A mi venerado maestro J. M. A.

Los alumnos, al señalarme, en la calle profieren
“Ahí va el profesor”. Yo los saludo con un modesto
asentimiento y un toque delicado en mi sombrero.
Ni un crápula ni fascinantemente heterodoxo fui.
Sentí pasión de estudio e inteligencia, pero dar clases
se convirtió en un suplicio (nada saben y también
nunca nada sabrán) Pero, pese al triste no saludo
del officium, airosos mis ojos testimonian y ensueñan:
la sombra de la luna, el provechoso tiempo para
escribir, el evitar a los imbéciles, un incunable
entre los trastos del chamarilero, el encuadernado
en moaré… o el vientre moreno de una veinteañera.

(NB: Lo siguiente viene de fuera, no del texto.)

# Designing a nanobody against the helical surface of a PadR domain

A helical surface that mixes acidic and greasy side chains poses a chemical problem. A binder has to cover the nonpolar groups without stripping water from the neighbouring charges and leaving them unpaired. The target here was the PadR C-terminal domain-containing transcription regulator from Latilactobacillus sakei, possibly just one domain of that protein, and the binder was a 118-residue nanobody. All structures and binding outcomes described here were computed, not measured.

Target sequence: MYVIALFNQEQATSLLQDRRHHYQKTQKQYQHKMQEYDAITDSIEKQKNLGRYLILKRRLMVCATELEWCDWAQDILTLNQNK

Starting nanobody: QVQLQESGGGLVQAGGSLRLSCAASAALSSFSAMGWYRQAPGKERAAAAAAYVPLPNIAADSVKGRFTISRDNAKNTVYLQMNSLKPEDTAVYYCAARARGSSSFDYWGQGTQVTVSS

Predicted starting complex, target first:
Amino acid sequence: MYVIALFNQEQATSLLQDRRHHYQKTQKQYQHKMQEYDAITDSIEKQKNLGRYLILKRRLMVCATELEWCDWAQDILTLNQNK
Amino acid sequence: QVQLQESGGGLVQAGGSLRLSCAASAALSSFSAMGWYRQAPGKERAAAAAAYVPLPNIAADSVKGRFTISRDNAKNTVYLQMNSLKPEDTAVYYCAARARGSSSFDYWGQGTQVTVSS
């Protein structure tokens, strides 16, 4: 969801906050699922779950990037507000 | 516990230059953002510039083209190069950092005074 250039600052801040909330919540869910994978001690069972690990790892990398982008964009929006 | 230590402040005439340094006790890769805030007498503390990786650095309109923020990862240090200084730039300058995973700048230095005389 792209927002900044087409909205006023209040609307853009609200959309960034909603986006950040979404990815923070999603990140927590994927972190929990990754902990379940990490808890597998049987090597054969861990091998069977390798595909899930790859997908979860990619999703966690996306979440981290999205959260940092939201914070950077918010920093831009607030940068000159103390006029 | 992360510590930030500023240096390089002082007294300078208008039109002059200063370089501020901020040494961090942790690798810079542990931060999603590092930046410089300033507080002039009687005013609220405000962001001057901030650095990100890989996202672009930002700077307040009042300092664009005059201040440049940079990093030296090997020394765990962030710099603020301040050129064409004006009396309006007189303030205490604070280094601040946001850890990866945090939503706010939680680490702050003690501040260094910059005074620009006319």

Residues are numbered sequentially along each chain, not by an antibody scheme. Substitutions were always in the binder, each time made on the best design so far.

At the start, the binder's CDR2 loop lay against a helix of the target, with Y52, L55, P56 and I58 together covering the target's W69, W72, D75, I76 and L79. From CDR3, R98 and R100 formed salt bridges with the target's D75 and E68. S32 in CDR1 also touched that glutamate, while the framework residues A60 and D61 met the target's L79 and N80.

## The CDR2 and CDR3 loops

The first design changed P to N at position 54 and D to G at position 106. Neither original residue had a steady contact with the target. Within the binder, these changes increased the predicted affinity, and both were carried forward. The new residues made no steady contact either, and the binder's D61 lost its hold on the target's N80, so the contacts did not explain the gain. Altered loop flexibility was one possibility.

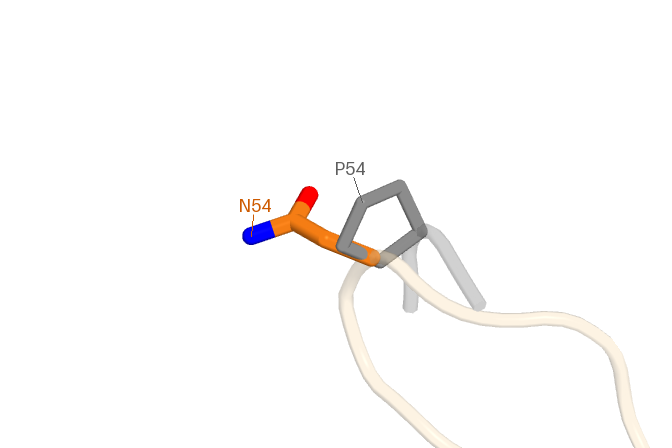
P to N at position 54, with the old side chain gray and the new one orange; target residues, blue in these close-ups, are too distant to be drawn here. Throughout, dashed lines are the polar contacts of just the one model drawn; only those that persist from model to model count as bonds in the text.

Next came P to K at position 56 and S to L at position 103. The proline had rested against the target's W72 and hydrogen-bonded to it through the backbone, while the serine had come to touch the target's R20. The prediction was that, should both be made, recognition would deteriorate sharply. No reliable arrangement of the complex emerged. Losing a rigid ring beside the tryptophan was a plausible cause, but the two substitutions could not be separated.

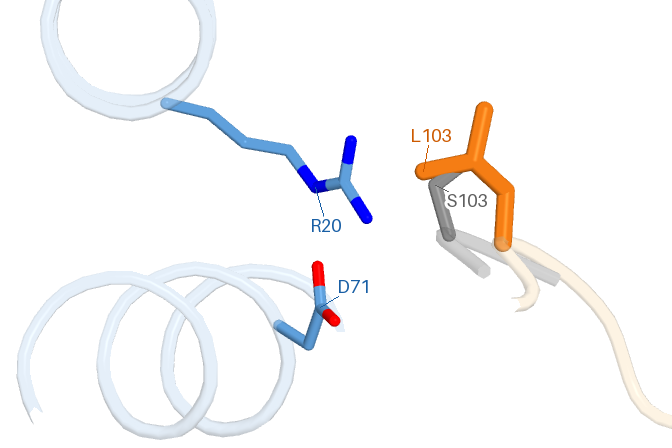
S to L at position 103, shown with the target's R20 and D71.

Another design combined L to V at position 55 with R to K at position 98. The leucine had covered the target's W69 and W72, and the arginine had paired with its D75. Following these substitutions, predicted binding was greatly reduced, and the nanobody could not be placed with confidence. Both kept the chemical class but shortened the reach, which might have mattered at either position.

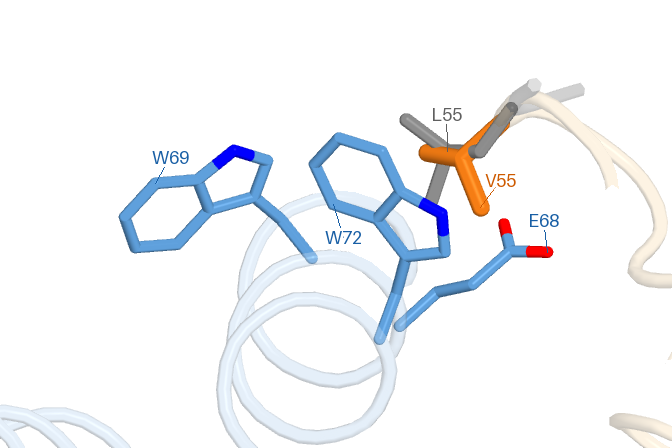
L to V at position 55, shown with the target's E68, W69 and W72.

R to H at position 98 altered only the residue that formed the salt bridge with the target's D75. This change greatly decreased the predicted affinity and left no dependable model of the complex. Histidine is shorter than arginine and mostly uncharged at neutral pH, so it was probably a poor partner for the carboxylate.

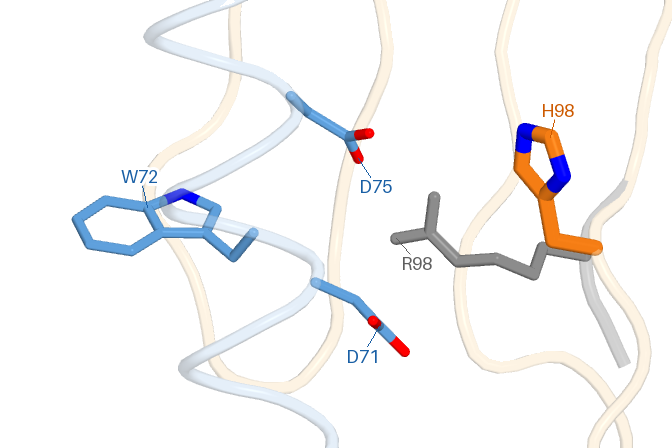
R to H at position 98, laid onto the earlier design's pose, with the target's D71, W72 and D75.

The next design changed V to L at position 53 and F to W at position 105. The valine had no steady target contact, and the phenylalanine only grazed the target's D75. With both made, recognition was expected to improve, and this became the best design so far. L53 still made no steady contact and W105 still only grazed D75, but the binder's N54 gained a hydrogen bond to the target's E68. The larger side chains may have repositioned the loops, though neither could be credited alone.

“Ahí va ese señor”, dicen o piensan los niños del
pueblo si observan mi compostura anticuada (niños
que no saben y que se convertirán en padres que no
saben) Pero mi mente divaga imaginando los detallados
requisitos para pintar las curvadas hojas de acanto
que aparecen en los márgenes de los libros medievales,
y paladeo la escritura curial, y comparo a la uncial con la
longobarda, y me impresiona, igual a viento en el monte,
las Chroniques de Iherusalem abréguées de Jean Dreux.
Oh mundo de gañanes en vez de los que de verdad son.
En el silencio del gabinete mi honor es tratar ciencia
en la paz de un tranquilo retiro en vez del ruido terrenal.
Fuera de comercio y nugae, soy un viejo desengañado.
Mi patria es mi biblioteca, un reino de mar y nieve,
donde pasa solitaria la luna, donde no cesa el verano.
La soledad que hablo despunta entre legajos.
La muchedumbre, acicalada y huera, ignora
mi idioma. La multitud blasfema mis costumbres.
Amor amargo de la gente, dulce amor a mi biblioteca.
No doy ya clases. Hastiado me jubilé prematuramente.
Leo y escribo, y sin resignación espero al Hades.
No envilecí mi vida. La niebla mira a lo eterno.
Nuestro siglo no tiene forma…mejor vivir de restos.
No se escucha el aleteo de las alas de la gloria.
Solo espero pronto conversar con los difuntos.